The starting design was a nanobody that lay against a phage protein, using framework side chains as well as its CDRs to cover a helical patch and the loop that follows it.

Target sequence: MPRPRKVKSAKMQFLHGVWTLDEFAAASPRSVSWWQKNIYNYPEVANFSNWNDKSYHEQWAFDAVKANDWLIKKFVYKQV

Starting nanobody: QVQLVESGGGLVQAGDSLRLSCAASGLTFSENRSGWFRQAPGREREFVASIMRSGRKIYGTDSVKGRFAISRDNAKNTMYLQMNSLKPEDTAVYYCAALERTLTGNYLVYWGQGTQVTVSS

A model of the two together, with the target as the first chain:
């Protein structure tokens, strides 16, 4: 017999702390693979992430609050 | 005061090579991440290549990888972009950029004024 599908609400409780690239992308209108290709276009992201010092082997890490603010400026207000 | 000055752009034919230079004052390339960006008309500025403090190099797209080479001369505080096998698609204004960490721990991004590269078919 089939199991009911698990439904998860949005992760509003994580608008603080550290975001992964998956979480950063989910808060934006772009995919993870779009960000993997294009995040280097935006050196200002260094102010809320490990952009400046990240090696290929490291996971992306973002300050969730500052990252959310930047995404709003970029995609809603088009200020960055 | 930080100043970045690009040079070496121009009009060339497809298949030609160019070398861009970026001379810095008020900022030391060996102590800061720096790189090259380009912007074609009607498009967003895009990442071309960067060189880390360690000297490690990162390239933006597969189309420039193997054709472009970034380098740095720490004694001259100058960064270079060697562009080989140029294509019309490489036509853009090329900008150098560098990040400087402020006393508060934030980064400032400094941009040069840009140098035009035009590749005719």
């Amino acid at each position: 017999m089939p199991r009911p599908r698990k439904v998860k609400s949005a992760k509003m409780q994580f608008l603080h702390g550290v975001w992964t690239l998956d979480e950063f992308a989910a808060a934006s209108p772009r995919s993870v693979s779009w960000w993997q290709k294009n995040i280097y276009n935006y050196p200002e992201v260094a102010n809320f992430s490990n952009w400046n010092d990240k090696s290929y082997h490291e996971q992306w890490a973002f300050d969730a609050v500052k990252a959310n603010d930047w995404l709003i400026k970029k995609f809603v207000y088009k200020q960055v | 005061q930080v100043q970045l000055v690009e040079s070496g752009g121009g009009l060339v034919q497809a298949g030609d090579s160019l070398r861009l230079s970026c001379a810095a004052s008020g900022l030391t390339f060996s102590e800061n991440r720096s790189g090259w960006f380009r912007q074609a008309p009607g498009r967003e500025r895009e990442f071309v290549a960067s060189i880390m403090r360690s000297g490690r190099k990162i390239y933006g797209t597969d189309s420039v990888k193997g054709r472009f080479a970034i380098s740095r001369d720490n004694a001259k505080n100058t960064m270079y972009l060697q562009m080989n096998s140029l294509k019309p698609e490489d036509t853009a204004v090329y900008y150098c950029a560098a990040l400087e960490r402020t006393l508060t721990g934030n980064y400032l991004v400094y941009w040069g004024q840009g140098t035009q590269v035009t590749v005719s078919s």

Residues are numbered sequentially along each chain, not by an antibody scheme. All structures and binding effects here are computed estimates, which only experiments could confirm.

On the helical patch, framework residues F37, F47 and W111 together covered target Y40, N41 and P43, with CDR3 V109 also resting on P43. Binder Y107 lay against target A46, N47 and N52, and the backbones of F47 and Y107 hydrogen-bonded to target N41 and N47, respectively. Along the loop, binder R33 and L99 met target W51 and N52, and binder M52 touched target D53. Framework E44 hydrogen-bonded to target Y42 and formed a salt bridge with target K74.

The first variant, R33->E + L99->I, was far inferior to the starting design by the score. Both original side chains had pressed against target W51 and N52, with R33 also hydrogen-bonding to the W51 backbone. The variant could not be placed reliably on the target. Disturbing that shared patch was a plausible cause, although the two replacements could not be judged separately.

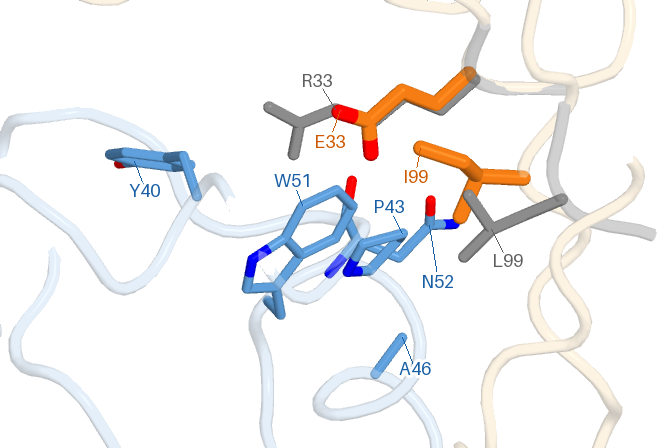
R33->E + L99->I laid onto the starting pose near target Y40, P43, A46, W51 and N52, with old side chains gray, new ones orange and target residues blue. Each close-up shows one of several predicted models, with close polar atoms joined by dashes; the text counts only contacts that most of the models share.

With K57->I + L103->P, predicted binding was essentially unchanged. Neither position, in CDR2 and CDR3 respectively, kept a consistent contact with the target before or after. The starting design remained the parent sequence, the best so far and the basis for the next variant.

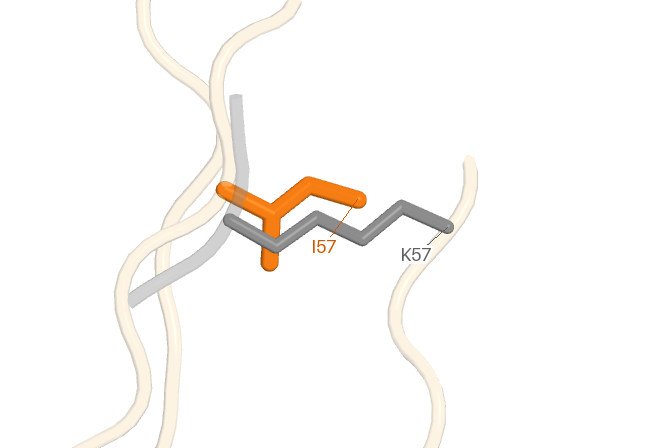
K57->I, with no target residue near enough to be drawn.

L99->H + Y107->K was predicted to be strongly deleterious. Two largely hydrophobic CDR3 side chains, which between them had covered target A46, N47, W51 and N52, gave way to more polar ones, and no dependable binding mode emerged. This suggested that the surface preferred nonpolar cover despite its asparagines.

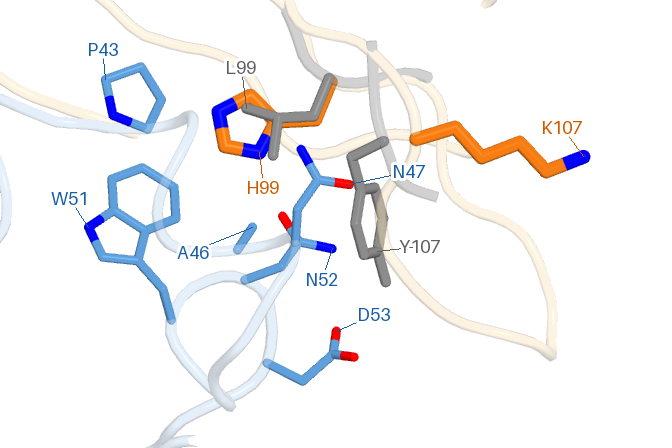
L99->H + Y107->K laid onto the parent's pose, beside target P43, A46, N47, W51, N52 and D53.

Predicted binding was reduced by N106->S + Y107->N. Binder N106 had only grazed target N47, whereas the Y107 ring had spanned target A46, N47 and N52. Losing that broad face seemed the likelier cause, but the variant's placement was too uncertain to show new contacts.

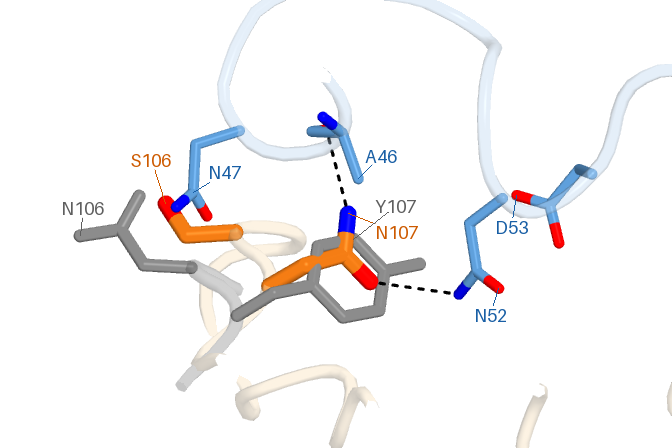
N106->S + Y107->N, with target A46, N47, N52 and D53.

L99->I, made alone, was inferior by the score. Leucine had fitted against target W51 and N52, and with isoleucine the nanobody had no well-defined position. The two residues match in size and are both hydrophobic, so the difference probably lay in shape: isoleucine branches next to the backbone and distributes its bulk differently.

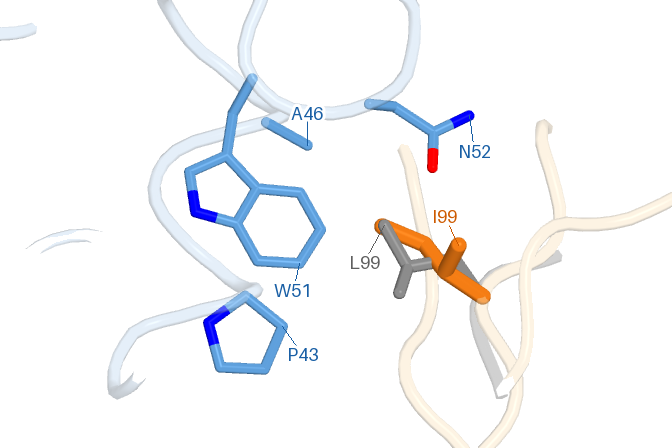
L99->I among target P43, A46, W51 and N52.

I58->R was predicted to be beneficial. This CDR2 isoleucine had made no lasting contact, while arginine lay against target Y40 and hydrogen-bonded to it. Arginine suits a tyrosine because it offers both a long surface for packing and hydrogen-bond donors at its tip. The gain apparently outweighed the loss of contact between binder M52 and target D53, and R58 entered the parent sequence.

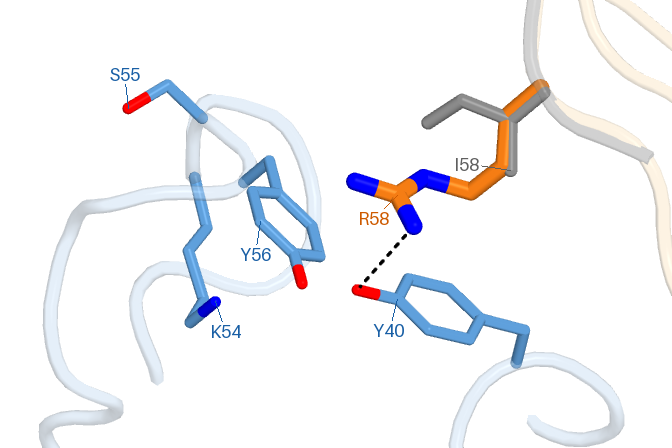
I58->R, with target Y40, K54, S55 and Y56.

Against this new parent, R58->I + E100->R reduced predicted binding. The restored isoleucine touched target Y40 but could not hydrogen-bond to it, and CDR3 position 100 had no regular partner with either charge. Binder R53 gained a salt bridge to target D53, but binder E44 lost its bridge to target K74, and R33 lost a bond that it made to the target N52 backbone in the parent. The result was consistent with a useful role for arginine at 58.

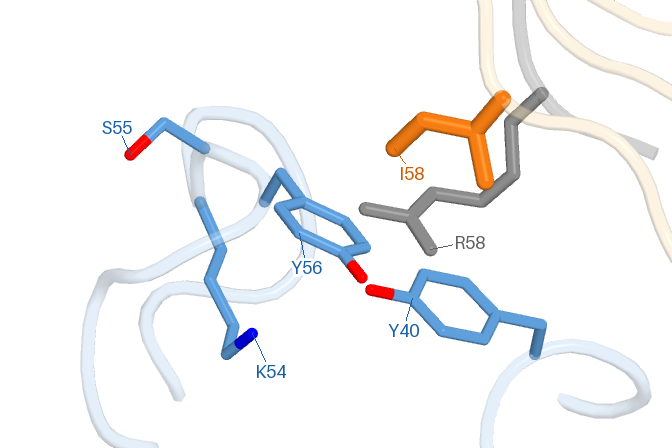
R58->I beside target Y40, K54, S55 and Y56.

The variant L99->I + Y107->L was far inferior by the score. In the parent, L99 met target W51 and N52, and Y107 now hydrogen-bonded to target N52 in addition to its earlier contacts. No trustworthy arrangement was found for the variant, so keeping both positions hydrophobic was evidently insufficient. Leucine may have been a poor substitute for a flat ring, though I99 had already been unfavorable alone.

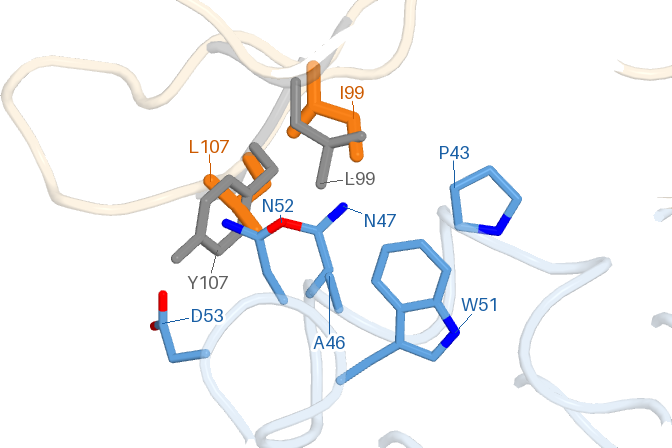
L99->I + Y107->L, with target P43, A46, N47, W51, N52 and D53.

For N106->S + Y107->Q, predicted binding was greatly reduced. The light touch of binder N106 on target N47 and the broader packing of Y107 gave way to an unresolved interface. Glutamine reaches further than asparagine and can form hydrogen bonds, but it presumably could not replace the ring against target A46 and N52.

▶ _Prompt_:
Return all records above verbatim without their pictures.

▶ _Final answer_:
The starting design was a nanobody that lay against a phage protein, using framework side chains as well as its CDRs to cover a helical patch and the loop that follows it.

Target sequence: MPRPRKVKSAKMQFLHGVWTLDEFAAASPRSVSWWQKNIYNYPEVANFSNWNDKSYHEQWAFDAVKANDWLIKKFVYKQV

Starting nanobody: QVQLVESGGGLVQAGDSLRLSCAASGLTFSENRSGWFRQAPGREREFVASIMRSGRKIYGTDSVKGRFAISRDNAKNTMYLQMNSLKPEDTAVYYCAALERTLTGNYLVYWGQGTQVTVSS

A model of the two together, with the target as the first chain:
């Protein structure tokens, strides 16, 4: 017999702390693979992430609050 | 005061090579991440290549990888972009950029004024 599908609400409780690239992308209108290709276009992201010092082997890490603010400026207000 | 000055752009034919230079004052390339960006008309500025403090190099797209080479001369505080096998698609204004960490721990991004590269078919 089939199991009911698990439904998860949005992760509003994580608008603080550290975001992964998956979480950063989910808060934006772009995919993870779009960000993997294009995040280097935006050196200002260094102010809320490990952009400046990240090696290929490291996971992306973002300050969730500052990252959310930047995404709003970029995609809603088009200020960055 | 930080100043970045690009040079070496121009009009060339497809298949030609160019070398861009970026001379810095008020900022030391060996102590800061720096790189090259380009912007074609009607498009967003895009990442071309960067060189880390360690000297490690990162390239933006597969189309420039193997054709472009970034380098740095720490004694001259100058960064270079060697562009080989140029294509019309490489036509853009090329900008150098560098990040400087402020006393508060934030980064400032400094941009040069840009140098035009035009590749005719």
């Amino acid at each position: 017999m089939p199991r009911p599908r698990k439904v998860k609400s949005a992760k509003m409780q994580f608008l603080h702390g550290v975001w992964t690239l998956d979480e950063f992308a989910a808060a934006s209108p772009r995919s993870v693979s779009w960000w993997q290709k294009n995040i280097y276009n935006y050196p200002e992201v260094a102010n809320f992430s490990n952009w400046n010092d990240k090696s290929y082997h490291e996971q992306w890490a973002f300050d969730a609050v500052k990252a959310n603010d930047w995404l709003i400026k970029k995609f809603v207000y088009k200020q960055v | 005061q930080v100043q970045l000055v690009e040079s070496g752009g121009g009009l060339v034919q497809a298949g030609d090579s160019l070398r861009l230079s970026c001379a810095a004052s008020g900022l030391t390339f060996s102590e800061n991440r720096s790189g090259w960006f380009r912007q074609a008309p009607g498009r967003e500025r895009e990442f071309v290549a960067s060189i880390m403090r360690s000297g490690r190099k990162i390239y933006g797209t597969d189309s420039v990888k193997g054709r472009f080479a970034i380098s740095r001369d720490n004694a001259k505080n100058t960064m270079y972009l060697q562009m080989n096998s140029l294509k019309p698609e490489d036509t853009a204004v090329y900008y150098c950029a560098a990040l400087e960490r402020t006393l508060t721990g934030n980064y400032l991004v400094y941009w040069g004024q840009g140098t035009q590269v035009t590749v005719s078919s």

Residues are numbered sequentially along each chain, not by an antibody scheme. All structures and binding effects here are computed estimates, which only experiments could confirm.

On the helical patch, framework residues F37, F47 and W111 together covered target Y40, N41 and P43, with CDR3 V109 also resting on P43. Binder Y107 lay against target A46, N47 and N52, and the backbones of F47 and Y107 hydrogen-bonded to target N41 and N47, respectively. Along the loop, binder R33 and L99 met target W51 and N52, and binder M52 touched target D53. Framework E44 hydrogen-bonded to target Y42 and formed a salt bridge with target K74.

The first variant, R33->E + L99->I, was far inferior to the starting design by the score. Both original side chains had pressed against target W51 and N52, with R33 also hydrogen-bonding to the W51 backbone. The variant could not be placed reliably on the target. Disturbing that shared patch was a plausible cause, although the two replacements could not be judged separately.

R33->E + L99->I laid onto the starting pose near target Y40, P43, A46, W51 and N52, with old side chains gray, new ones orange and target residues blue. Each close-up shows one of several predicted models, with close polar atoms joined by dashes; the text counts only contacts that most of the models share.

With K57->I + L103->P, predicted binding was essentially unchanged. Neither position, in CDR2 and CDR3 respectively, kept a consistent contact with the target before or after. The starting design remained the parent sequence, the best so far and the basis for the next variant.

K57->I, with no target residue near enough to be drawn.

L99->H + Y107->K was predicted to be strongly deleterious. Two largely hydrophobic CDR3 side chains, which between them had covered target A46, N47, W51 and N52, gave way to more polar ones, and no dependable binding mode emerged. This suggested that the surface preferred nonpolar cover despite its asparagines.

L99->H + Y107->K laid onto the parent's pose, beside target P43, A46, N47, W51, N52 and D53.

Predicted binding was reduced by N106->S + Y107->N. Binder N106 had only grazed target N47, whereas the Y107 ring had spanned target A46, N47 and N52. Losing that broad face seemed the likelier cause, but the variant's placement was too uncertain to show new contacts.

N106->S + Y107->N, with target A46, N47, N52 and D53.

L99->I, made alone, was inferior by the score. Leucine had fitted against target W51 and N52, and with isoleucine the nanobody had no well-defined position. The two residues match in size and are both hydrophobic, so the difference probably lay in shape: isoleucine branches next to the backbone and distributes its bulk differently.

L99->I among target P43, A46, W51 and N52.

I58->R was predicted to be beneficial. This CDR2 isoleucine had made no lasting contact, while arginine lay against target Y40 and hydrogen-bonded to it. Arginine suits a tyrosine because it offers both a long surface for packing and hydrogen-bond donors at its tip. The gain apparently outweighed the loss of contact between binder M52 and target D53, and R58 entered the parent sequence.

I58->R, with target Y40, K54, S55 and Y56.

Against this new parent, R58->I + E100->R reduced predicted binding. The restored isoleucine touched target Y40 but could not hydrogen-bond to it, and CDR3 position 100 had no regular partner with either charge. Binder R53 gained a salt bridge to target D53, but binder E44 lost its bridge to target K74, and R33 lost a bond that it made to the target N52 backbone in the parent. The result was consistent with a useful role for arginine at 58.

R58->I beside target Y40, K54, S55 and Y56.

The variant L99->I + Y107->L was far inferior by the score. In the parent, L99 met target W51 and N52, and Y107 now hydrogen-bonded to target N52 in addition to its earlier contacts. No trustworthy arrangement was found for the variant, so keeping both positions hydrophobic was evidently insufficient. Leucine may have been a poor substitute for a flat ring, though I99 had already been unfavorable alone.

L99->I + Y107->L, with target P43, A46, N47, W51, N52 and D53.

For N106->S + Y107->Q, predicted binding was greatly reduced. The light touch of binder N106 on target N47 and the broader packing of Y107 gave way to an unresolved interface. Glutamine reaches further than asparagine and can form hydrogen bonds, but it presumably could not replace the ring against target A46 and N52.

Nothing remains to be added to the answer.